Annette had gone beyond red, her whole body purple with rage as the voice continued, “It’s only fair. You had us working for you up till today, didn’t you? So, we’ll say we’ve gone a third of the way—”
“You must be joking. Who in their right mind would pay a worthless—”
It was unclear what Annette intended to say next, and they never did find out. For she had just looked over at Granny Gerheit.
The old woman’s face, staring at her with disbelief, was the product of fear.
“What is it? What’s wrong, Granny?”
It took the old woman a few seconds to respond to
the girl’s query.
“I’ve never . . . Do you have any idea . . . exactly who . . . you just called ‘worthless’?”
Even having said that much, the old woman’s fear hadn’t dissolved. She’d just listened to a complaint about D.
Annette couldn’t understand the crone’s sudden, quiet madness.
“I know. Of course I do. I said it to him.” Her finger took aim at the icy figure of beauty dressed in black.
“Really . . . Frightening how little some folks know . . . D, sure you haven’t mellowed too much now?

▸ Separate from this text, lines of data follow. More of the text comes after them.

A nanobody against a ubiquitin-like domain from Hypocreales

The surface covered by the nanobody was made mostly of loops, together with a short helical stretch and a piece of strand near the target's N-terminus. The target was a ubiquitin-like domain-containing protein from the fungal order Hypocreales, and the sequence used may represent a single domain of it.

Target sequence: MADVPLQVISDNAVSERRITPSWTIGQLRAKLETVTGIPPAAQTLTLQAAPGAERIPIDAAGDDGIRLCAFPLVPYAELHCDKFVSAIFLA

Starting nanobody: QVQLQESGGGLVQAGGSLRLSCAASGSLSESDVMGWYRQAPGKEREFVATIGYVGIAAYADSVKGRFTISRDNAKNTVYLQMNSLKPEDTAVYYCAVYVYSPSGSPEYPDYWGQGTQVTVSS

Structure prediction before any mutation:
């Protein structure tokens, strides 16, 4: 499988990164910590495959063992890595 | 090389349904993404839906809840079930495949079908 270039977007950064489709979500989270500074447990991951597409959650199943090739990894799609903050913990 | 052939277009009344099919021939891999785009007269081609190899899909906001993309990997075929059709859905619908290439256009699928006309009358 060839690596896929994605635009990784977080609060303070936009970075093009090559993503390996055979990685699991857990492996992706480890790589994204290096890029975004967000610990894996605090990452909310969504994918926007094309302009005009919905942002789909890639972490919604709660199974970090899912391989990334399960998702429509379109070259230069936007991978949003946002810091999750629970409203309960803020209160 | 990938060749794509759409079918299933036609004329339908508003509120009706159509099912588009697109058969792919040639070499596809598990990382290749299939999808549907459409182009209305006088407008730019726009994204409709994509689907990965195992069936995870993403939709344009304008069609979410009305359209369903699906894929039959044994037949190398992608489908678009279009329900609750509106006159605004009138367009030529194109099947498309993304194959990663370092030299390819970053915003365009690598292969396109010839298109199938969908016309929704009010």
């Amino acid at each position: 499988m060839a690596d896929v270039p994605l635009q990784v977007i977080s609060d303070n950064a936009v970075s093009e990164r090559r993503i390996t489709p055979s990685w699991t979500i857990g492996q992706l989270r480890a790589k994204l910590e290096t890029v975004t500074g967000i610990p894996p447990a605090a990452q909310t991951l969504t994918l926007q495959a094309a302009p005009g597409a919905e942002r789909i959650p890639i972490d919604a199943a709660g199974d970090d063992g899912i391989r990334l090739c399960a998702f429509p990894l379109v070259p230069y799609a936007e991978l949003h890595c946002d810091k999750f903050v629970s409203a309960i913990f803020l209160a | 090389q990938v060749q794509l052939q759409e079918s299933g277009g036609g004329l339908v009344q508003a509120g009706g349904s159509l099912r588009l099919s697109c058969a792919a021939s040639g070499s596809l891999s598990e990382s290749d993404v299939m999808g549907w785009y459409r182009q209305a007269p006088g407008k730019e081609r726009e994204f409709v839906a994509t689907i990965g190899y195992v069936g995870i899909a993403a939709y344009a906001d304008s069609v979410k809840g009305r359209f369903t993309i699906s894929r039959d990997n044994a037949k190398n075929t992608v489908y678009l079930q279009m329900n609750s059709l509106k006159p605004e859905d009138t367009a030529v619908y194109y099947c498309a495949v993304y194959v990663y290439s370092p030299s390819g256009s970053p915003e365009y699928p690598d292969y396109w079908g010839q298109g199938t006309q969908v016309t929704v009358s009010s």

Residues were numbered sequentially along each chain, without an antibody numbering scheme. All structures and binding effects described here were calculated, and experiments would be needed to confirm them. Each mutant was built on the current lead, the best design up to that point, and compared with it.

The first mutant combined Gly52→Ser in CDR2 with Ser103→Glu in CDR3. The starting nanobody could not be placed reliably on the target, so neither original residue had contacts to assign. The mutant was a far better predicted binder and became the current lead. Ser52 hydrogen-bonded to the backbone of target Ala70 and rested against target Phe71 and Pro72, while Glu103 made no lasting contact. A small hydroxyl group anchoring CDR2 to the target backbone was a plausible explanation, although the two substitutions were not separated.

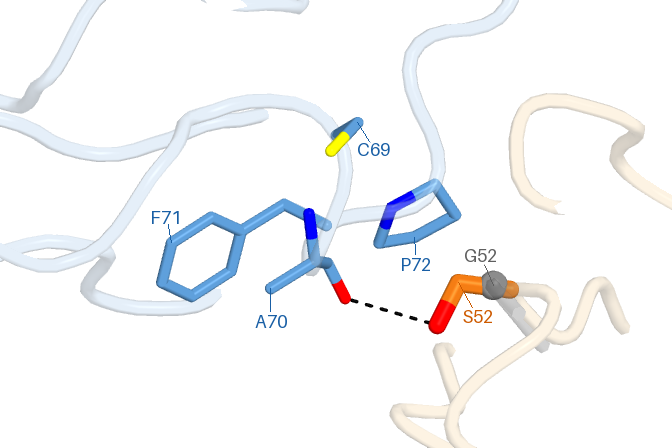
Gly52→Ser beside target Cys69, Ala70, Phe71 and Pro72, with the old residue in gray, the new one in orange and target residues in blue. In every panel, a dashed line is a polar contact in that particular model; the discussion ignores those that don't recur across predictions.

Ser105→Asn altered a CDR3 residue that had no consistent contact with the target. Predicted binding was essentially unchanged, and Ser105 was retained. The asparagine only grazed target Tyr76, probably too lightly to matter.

You’ll get into heaven when you die.”
Silence pressed in on them from all sides. A gust of wind stirred the air, leaving everyone but D holding their nose and coughing.
When that had finally died down, Annette declared, “At any rate, I have no intention of paying good money for lackluster work.”
Once more sounding delighted, the hoarse voice said, “Have it your way. So, you planning on making the rest of the trip alone?”
“No. I’ve already decided on my next bodyguard.”
“Oh?”
The expressions of all present said they shared this surprise.
Annette turned in the boy’s direction.
“Huh?” On Pikk’s face, surprise, nervousness, and expectation all intertwined.
“I’d like to ask you to do it, Mr. Hiryuu.”
“Me?” The drifter furrowed his brow. Looking at D, he said, “But—”
“You’ll take the job, won’t you?” the girl continued. “I promise you’ll be compensated. If you see me home safely.”
This wasn’t exactly a request but rather a declaration accompanied by a glare, and for a moment Hiryuu had an angry look in his eye, but he quickly came back with a smile. “I don’t know if I’ll be as reliable as our handsome friend there, but if you’re fine with me I’ll help you out.”
“Good,” Annette said, but she didn’t even smile. “In that case—you, give him your horse,” she ordered.
“What are you talking about?” Pikk countered. “The sheriff got this horse for me. You don’t get to order me around!”